The availability of multi-omics data sets and genome-scale metabolic models for various organisms provide a platform for modeling and analyzing genotype-to-phenotype relationships. Flux balance analysis is the main tool for predicting flux distributions in genome-scale metabolic models and various data-integrative approaches enable modeling context-specific network behavior. Due to its linear nature, this optimization framework is readily scalable to multi-tissue or -organ and even multi-organism models. However, both data and model size can hamper a straightforward biological interpretation of the estimated fluxes. Moreover, flux balance analysis simulates metabolism at steady-state and thus, in its most basic form, does not consider kinetics or regulatory events. The integration of flux balance analysis with complementary data analysis and modeling techniques offers the potential to overcome these challenges. In particular machine learning approaches have emerged as the tool of choice for data reduction and selection of most important variables in big data sets. Kinetic models and formal languages can be used to simulate dynamic behavior. This review article provides an overview of integrative studies that combine flux balance analysis with machine learning approaches, kinetic models, such as physiology-based pharmacokinetic models, and formal graphical modeling languages, such as Petri nets. We discuss the mathematical aspects and biological applications of these integrated approaches and outline challenges and future perspectives.
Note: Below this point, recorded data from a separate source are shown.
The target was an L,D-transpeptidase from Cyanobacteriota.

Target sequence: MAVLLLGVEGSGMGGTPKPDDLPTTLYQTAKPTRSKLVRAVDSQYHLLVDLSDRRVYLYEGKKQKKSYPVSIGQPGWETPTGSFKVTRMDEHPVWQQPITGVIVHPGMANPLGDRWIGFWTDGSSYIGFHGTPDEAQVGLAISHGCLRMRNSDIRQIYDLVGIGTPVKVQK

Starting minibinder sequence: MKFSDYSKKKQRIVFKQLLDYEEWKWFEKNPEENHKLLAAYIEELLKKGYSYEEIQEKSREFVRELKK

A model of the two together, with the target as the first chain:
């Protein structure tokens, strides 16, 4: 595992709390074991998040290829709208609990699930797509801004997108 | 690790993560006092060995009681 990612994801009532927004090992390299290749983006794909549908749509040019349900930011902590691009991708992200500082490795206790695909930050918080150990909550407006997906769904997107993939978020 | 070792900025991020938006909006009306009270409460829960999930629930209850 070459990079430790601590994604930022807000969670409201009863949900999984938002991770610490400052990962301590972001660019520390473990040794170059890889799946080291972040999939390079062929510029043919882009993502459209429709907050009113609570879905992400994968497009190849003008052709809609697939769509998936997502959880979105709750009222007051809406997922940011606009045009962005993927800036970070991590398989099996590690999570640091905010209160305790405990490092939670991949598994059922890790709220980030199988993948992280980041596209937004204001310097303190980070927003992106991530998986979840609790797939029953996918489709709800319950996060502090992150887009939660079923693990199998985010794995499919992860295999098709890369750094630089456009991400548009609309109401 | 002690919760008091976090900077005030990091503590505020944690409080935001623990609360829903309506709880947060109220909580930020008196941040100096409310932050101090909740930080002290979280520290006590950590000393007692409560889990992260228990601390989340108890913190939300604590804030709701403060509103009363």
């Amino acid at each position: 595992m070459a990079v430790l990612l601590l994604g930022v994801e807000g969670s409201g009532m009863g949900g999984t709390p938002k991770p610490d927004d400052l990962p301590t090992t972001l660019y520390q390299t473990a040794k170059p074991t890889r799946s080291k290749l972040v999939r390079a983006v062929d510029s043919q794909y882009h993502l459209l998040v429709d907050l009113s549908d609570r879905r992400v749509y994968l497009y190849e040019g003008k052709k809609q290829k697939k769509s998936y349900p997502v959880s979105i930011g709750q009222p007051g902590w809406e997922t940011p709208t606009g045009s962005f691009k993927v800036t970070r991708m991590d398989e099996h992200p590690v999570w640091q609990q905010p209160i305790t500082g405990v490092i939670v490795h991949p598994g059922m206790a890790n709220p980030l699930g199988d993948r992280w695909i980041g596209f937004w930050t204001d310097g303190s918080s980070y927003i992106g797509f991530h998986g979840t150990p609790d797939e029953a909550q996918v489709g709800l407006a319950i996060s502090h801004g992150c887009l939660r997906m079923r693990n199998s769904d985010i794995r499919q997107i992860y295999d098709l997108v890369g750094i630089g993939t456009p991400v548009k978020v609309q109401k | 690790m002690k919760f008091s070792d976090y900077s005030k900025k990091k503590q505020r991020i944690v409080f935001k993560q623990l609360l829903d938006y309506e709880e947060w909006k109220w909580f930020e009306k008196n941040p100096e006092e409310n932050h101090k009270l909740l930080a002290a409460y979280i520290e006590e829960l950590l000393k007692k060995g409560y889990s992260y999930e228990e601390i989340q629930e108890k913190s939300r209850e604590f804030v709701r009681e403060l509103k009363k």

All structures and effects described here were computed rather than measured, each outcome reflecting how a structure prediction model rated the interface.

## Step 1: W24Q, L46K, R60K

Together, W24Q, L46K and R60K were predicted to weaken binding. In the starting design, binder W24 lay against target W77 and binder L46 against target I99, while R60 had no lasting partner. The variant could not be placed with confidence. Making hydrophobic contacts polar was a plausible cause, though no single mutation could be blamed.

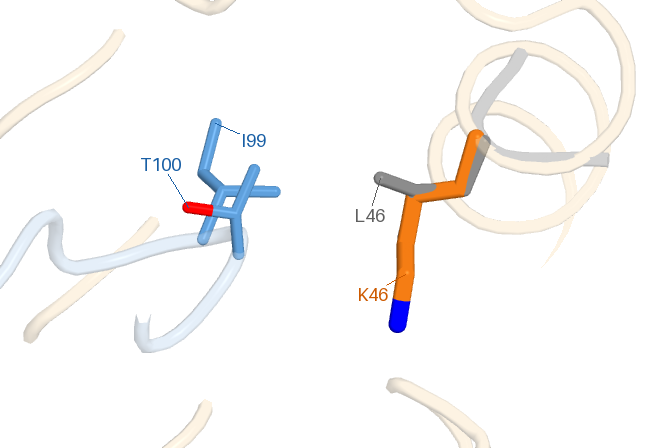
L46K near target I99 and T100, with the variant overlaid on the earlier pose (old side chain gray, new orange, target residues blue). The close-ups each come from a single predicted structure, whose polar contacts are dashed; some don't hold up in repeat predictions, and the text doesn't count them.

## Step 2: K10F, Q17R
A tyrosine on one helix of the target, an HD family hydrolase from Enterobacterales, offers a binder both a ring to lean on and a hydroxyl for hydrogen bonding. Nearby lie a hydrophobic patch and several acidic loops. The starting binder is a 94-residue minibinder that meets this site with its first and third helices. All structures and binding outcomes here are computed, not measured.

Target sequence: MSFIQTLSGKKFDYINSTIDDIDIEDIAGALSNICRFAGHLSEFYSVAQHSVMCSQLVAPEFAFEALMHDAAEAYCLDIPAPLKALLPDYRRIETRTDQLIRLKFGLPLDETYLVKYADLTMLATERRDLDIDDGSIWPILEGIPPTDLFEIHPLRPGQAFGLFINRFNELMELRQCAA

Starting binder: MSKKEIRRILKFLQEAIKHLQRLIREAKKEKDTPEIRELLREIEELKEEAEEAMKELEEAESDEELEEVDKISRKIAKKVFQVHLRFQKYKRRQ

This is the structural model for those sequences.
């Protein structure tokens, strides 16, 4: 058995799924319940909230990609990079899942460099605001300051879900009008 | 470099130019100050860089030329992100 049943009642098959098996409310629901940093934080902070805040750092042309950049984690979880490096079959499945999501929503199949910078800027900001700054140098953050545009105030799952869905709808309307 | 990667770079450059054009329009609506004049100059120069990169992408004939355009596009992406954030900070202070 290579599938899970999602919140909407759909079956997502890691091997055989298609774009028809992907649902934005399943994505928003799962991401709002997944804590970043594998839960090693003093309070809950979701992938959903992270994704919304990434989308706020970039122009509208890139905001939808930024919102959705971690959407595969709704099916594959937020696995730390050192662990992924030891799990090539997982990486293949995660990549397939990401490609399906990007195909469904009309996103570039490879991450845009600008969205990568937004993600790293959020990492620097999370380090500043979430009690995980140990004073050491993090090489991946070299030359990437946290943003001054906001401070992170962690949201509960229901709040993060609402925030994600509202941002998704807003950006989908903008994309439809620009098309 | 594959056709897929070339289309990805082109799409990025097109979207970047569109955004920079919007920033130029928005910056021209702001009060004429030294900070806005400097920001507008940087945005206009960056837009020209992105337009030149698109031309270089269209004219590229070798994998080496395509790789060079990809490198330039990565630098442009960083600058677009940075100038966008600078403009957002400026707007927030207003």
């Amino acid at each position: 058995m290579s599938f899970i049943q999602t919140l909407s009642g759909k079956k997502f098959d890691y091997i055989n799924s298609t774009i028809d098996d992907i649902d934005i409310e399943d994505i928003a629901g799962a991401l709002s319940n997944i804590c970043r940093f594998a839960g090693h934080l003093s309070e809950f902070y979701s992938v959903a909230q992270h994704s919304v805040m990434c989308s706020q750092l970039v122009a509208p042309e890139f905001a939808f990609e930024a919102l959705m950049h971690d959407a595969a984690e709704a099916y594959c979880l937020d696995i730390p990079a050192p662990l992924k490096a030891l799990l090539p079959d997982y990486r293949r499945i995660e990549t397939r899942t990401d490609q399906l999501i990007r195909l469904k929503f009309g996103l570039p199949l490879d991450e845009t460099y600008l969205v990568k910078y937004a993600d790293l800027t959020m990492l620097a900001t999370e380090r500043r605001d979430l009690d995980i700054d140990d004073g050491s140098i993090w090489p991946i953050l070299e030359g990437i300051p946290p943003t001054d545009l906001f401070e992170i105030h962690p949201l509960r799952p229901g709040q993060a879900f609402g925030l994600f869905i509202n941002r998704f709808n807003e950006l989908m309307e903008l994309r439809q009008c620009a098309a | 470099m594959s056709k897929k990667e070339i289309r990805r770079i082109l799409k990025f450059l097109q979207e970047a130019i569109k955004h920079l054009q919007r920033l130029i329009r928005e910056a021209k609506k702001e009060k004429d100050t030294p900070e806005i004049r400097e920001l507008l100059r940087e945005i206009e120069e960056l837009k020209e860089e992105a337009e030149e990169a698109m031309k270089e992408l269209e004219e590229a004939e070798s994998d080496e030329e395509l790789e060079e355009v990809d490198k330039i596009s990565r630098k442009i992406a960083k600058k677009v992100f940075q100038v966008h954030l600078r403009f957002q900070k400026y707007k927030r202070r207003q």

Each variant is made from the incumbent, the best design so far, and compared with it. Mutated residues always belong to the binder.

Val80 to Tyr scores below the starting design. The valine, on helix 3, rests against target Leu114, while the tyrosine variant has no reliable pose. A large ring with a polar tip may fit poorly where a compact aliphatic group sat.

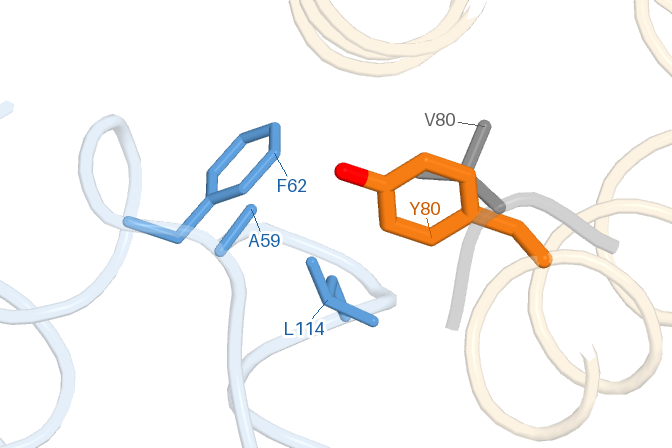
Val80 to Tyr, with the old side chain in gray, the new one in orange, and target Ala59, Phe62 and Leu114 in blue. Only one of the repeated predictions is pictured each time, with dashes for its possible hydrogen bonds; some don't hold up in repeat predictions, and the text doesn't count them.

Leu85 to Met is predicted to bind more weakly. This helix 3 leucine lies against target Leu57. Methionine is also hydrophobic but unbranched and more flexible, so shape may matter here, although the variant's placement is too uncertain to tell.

各种生物体的多组学数据集和基因组规模代谢模型的可用性为建模和分析基因型与表型关系提供了一个平台。通量平衡分析是预测基因组规模代谢模型中通量分布的主要工具,各种数据整合方法能够对特定背景下的网络行为进行建模。由于其线性性质,这个优化框架很容易扩展到多组织或多器官甚至多生物体模型。然而,数据和模型规模都可能妨碍对估计通量进行直接的生物学解释。此外,通量平衡分析在稳态下模拟代谢,因此,在其最基本的形式中,不考虑动力学或调控事件。将通量平衡分析与互补的数据分析和建模技术相结合,有可能克服这些挑战。特别是机器学习方法已成为大数据集中数据约简和选择最重要变量的首选工具。动力学模型和形式语言可用于模拟动态行为。这篇综述文章概述了将通量平衡分析与机器学习方法、动力学模型(如基于生理学的药代动力学模型)以及形式图形建模语言(如Petri网)相结合的综合研究。我们讨论了这些综合方法的数学方面和生物学应用,并概述了挑战和未来展望。